*** Opening Records for the exercise ***

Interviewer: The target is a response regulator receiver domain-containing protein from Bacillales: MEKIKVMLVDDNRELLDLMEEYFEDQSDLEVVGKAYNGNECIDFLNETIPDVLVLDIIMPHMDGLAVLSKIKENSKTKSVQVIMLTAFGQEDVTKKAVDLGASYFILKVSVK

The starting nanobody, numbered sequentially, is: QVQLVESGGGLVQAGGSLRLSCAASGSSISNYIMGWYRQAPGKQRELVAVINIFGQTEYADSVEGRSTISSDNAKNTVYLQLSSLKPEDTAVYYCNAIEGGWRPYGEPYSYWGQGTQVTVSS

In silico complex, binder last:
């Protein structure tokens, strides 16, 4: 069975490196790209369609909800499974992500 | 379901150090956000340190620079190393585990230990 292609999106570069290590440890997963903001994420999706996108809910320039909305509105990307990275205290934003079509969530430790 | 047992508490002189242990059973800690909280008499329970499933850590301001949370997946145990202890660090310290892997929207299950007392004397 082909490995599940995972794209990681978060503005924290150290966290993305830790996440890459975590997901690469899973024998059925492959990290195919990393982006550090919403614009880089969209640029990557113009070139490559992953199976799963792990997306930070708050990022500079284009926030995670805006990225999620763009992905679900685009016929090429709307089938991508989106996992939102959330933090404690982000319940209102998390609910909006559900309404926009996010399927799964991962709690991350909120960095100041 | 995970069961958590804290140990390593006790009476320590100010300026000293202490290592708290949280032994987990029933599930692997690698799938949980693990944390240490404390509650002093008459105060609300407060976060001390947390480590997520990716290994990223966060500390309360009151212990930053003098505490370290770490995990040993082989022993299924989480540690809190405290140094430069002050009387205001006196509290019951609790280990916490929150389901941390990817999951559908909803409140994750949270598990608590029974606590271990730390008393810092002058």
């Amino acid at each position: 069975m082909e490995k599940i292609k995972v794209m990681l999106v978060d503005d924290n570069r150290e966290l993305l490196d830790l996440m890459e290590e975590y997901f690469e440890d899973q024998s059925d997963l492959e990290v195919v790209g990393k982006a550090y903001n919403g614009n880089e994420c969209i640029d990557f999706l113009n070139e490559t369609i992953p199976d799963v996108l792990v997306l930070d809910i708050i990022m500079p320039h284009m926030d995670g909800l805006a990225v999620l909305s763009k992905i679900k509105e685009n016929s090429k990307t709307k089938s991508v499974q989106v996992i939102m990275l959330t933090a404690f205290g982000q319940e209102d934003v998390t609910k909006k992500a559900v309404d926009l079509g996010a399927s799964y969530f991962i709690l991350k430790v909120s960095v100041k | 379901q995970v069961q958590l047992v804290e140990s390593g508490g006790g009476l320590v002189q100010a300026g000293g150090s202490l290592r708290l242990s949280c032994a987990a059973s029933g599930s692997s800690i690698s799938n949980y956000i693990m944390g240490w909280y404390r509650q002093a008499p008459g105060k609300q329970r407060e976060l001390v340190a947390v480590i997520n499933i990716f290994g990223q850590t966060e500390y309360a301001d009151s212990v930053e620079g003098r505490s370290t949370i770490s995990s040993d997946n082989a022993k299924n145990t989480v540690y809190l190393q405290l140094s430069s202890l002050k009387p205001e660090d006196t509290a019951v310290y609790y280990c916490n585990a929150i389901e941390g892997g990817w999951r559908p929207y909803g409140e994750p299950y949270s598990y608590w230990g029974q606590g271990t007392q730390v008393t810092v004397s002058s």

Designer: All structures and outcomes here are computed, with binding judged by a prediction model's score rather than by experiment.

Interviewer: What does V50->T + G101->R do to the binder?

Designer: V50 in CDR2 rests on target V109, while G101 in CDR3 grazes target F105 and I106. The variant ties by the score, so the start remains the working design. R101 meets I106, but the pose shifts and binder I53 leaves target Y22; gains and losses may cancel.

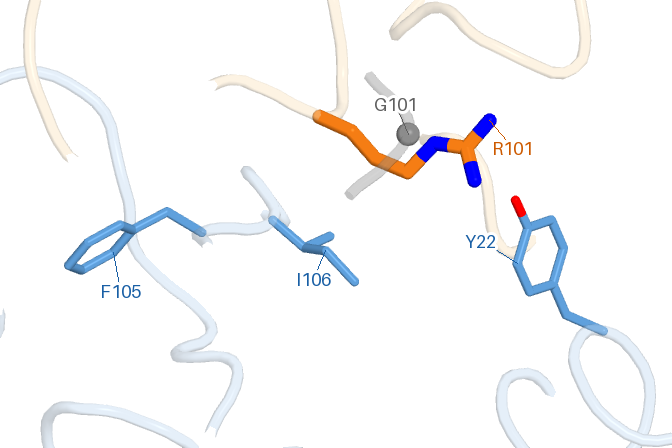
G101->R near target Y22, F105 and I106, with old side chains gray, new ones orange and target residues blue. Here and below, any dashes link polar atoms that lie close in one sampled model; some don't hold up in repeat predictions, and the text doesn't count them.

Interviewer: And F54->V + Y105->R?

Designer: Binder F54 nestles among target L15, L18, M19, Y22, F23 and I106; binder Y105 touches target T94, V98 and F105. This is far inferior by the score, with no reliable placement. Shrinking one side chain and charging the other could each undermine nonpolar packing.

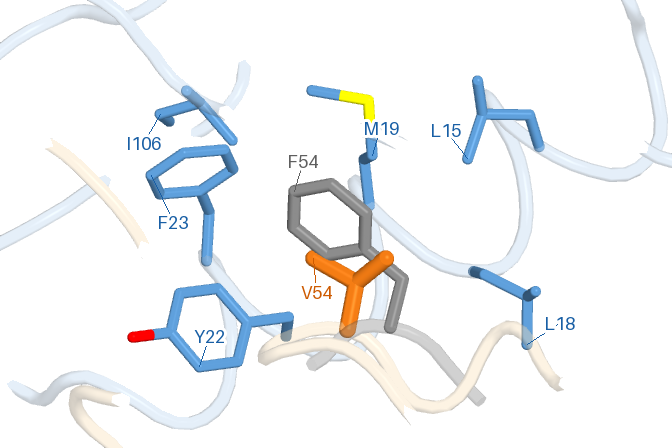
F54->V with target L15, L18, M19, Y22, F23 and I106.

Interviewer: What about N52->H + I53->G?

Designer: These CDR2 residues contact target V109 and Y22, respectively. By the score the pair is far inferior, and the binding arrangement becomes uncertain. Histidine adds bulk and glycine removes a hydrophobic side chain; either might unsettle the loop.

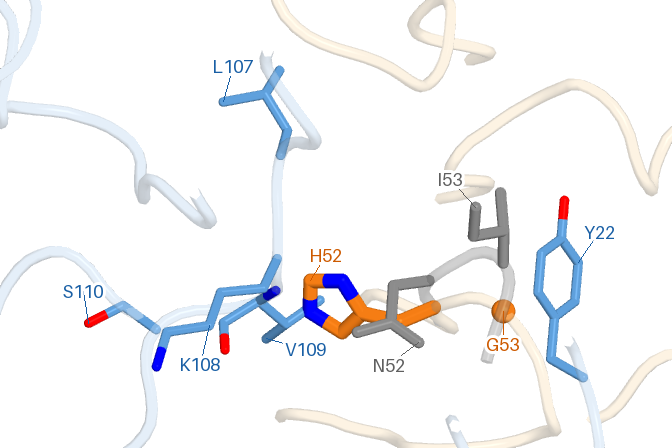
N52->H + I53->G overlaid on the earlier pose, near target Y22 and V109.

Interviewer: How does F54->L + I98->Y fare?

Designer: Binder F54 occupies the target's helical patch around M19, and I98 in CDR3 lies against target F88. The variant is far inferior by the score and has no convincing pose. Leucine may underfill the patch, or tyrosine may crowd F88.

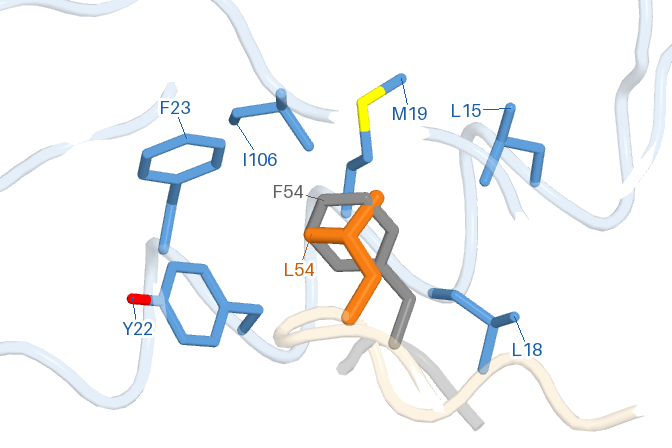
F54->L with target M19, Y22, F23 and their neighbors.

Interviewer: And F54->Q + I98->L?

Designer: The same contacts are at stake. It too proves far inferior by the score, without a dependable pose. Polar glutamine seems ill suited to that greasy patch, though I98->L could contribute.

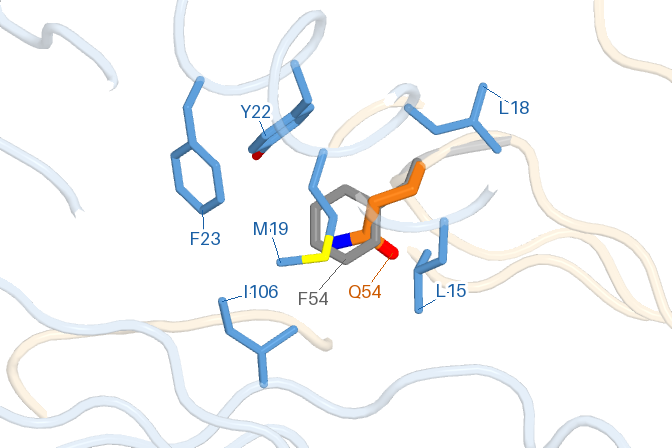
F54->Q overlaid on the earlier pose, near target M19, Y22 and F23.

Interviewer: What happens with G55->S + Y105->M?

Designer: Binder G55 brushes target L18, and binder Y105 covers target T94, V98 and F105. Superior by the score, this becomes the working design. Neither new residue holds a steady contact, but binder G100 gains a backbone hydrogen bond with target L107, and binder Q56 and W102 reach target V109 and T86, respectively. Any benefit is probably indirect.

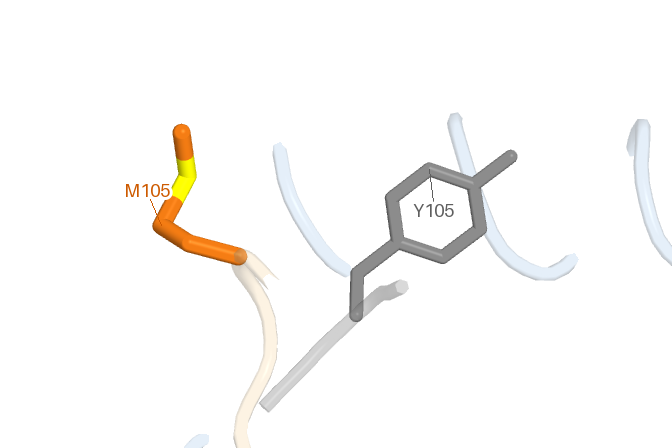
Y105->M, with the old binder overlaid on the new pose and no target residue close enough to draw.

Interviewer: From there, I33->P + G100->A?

*** Closing Records for the exercise ***

*Task brief*.
Would you write out the data exactly, with no pictures in the copy?

*Solution for this task*.
Interviewer: The target is a response regulator receiver domain-containing protein from Bacillales: MEKIKVMLVDDNRELLDLMEEYFEDQSDLEVVGKAYNGNECIDFLNETIPDVLVLDIIMPHMDGLAVLSKIKENSKTKSVQVIMLTAFGQEDVTKKAVDLGASYFILKVSVK

The starting nanobody, numbered sequentially, is: QVQLVESGGGLVQAGGSLRLSCAASGSSISNYIMGWYRQAPGKQRELVAVINIFGQTEYADSVEGRSTISSDNAKNTVYLQLSSLKPEDTAVYYCNAIEGGWRPYGEPYSYWGQGTQVTVSS

In silico complex, binder last:
């Protein structure tokens, strides 16, 4: 069975490196790209369609909800499974992500 | 379901150090956000340190620079190393585990230990 292609999106570069290590440890997963903001994420999706996108809910320039909305509105990307990275205290934003079509969530430790 | 047992508490002189242990059973800690909280008499329970499933850590301001949370997946145990202890660090310290892997929207299950007392004397 082909490995599940995972794209990681978060503005924290150290966290993305830790996440890459975590997901690469899973024998059925492959990290195919990393982006550090919403614009880089969209640029990557113009070139490559992953199976799963792990997306930070708050990022500079284009926030995670805006990225999620763009992905679900685009016929090429709307089938991508989106996992939102959330933090404690982000319940209102998390609910909006559900309404926009996010399927799964991962709690991350909120960095100041 | 995970069961958590804290140990390593006790009476320590100010300026000293202490290592708290949280032994987990029933599930692997690698799938949980693990944390240490404390509650002093008459105060609300407060976060001390947390480590997520990716290994990223966060500390309360009151212990930053003098505490370290770490995990040993082989022993299924989480540690809190405290140094430069002050009387205001006196509290019951609790280990916490929150389901941390990817999951559908909803409140994750949270598990608590029974606590271990730390008393810092002058």
């Amino acid at each position: 069975m082909e490995k599940i292609k995972v794209m990681l999106v978060d503005d924290n570069r150290e966290l993305l490196d830790l996440m890459e290590e975590y997901f690469e440890d899973q024998s059925d997963l492959e990290v195919v790209g990393k982006a550090y903001n919403g614009n880089e994420c969209i640029d990557f999706l113009n070139e490559t369609i992953p199976d799963v996108l792990v997306l930070d809910i708050i990022m500079p320039h284009m926030d995670g909800l805006a990225v999620l909305s763009k992905i679900k509105e685009n016929s090429k990307t709307k089938s991508v499974q989106v996992i939102m990275l959330t933090a404690f205290g982000q319940e209102d934003v998390t609910k909006k992500a559900v309404d926009l079509g996010a399927s799964y969530f991962i709690l991350k430790v909120s960095v100041k | 379901q995970v069961q958590l047992v804290e140990s390593g508490g006790g009476l320590v002189q100010a300026g000293g150090s202490l290592r708290l242990s949280c032994a987990a059973s029933g599930s692997s800690i690698s799938n949980y956000i693990m944390g240490w909280y404390r509650q002093a008499p008459g105060k609300q329970r407060e976060l001390v340190a947390v480590i997520n499933i990716f290994g990223q850590t966060e500390y309360a301001d009151s212990v930053e620079g003098r505490s370290t949370i770490s995990s040993d997946n082989a022993k299924n145990t989480v540690y809190l190393q405290l140094s430069s202890l002050k009387p205001e660090d006196t509290a019951v310290y609790y280990c916490n585990a929150i389901e941390g892997g990817w999951r559908p929207y909803g409140e994750p299950y949270s598990y608590w230990g029974q606590g271990t007392q730390v008393t810092v004397s002058s």

Designer: All structures and outcomes here are computed, with binding judged by a prediction model's score rather than by experiment.

Interviewer: What does V50->T + G101->R do to the binder?

Designer: V50 in CDR2 rests on target V109, while G101 in CDR3 grazes target F105 and I106. The variant ties by the score, so the start remains the working design. R101 meets I106, but the pose shifts and binder I53 leaves target Y22; gains and losses may cancel.

G101->R near target Y22, F105 and I106, with old side chains gray, new ones orange and target residues blue. Here and below, any dashes link polar atoms that lie close in one sampled model; some don't hold up in repeat predictions, and the text doesn't count them.

Interviewer: And F54->V + Y105->R?

Designer: Binder F54 nestles among target L15, L18, M19, Y22, F23 and I106; binder Y105 touches target T94, V98 and F105. This is far inferior by the score, with no reliable placement. Shrinking one side chain and charging the other could each undermine nonpolar packing.

F54->V with target L15, L18, M19, Y22, F23 and I106.

Interviewer: What about N52->H + I53->G?

Designer: These CDR2 residues contact target V109 and Y22, respectively. By the score the pair is far inferior, and the binding arrangement becomes uncertain. Histidine adds bulk and glycine removes a hydrophobic side chain; either might unsettle the loop.

N52->H + I53->G overlaid on the earlier pose, near target Y22 and V109.

Interviewer: How does F54->L + I98->Y fare?

Designer: Binder F54 occupies the target's helical patch around M19, and I98 in CDR3 lies against target F88. The variant is far inferior by the score and has no convincing pose. Leucine may underfill the patch, or tyrosine may crowd F88.

F54->L with target M19, Y22, F23 and their neighbors.

Interviewer: And F54->Q + I98->L?

Designer: The same contacts are at stake. It too proves far inferior by the score, without a dependable pose. Polar glutamine seems ill suited to that greasy patch, though I98->L could contribute.

F54->Q overlaid on the earlier pose, near target M19, Y22 and F23.

Interviewer: What happens with G55->S + Y105->M?

Designer: Binder G55 brushes target L18, and binder Y105 covers target T94, V98 and F105. Superior by the score, this becomes the working design. Neither new residue holds a steady contact, but binder G100 gains a backbone hydrogen bond with target L107, and binder Q56 and W102 reach target V109 and T86, respectively. Any benefit is probably indirect.

Y105->M, with the old binder overlaid on the new pose and no target residue close enough to draw.

Interviewer: From there, I33->P + G100->A?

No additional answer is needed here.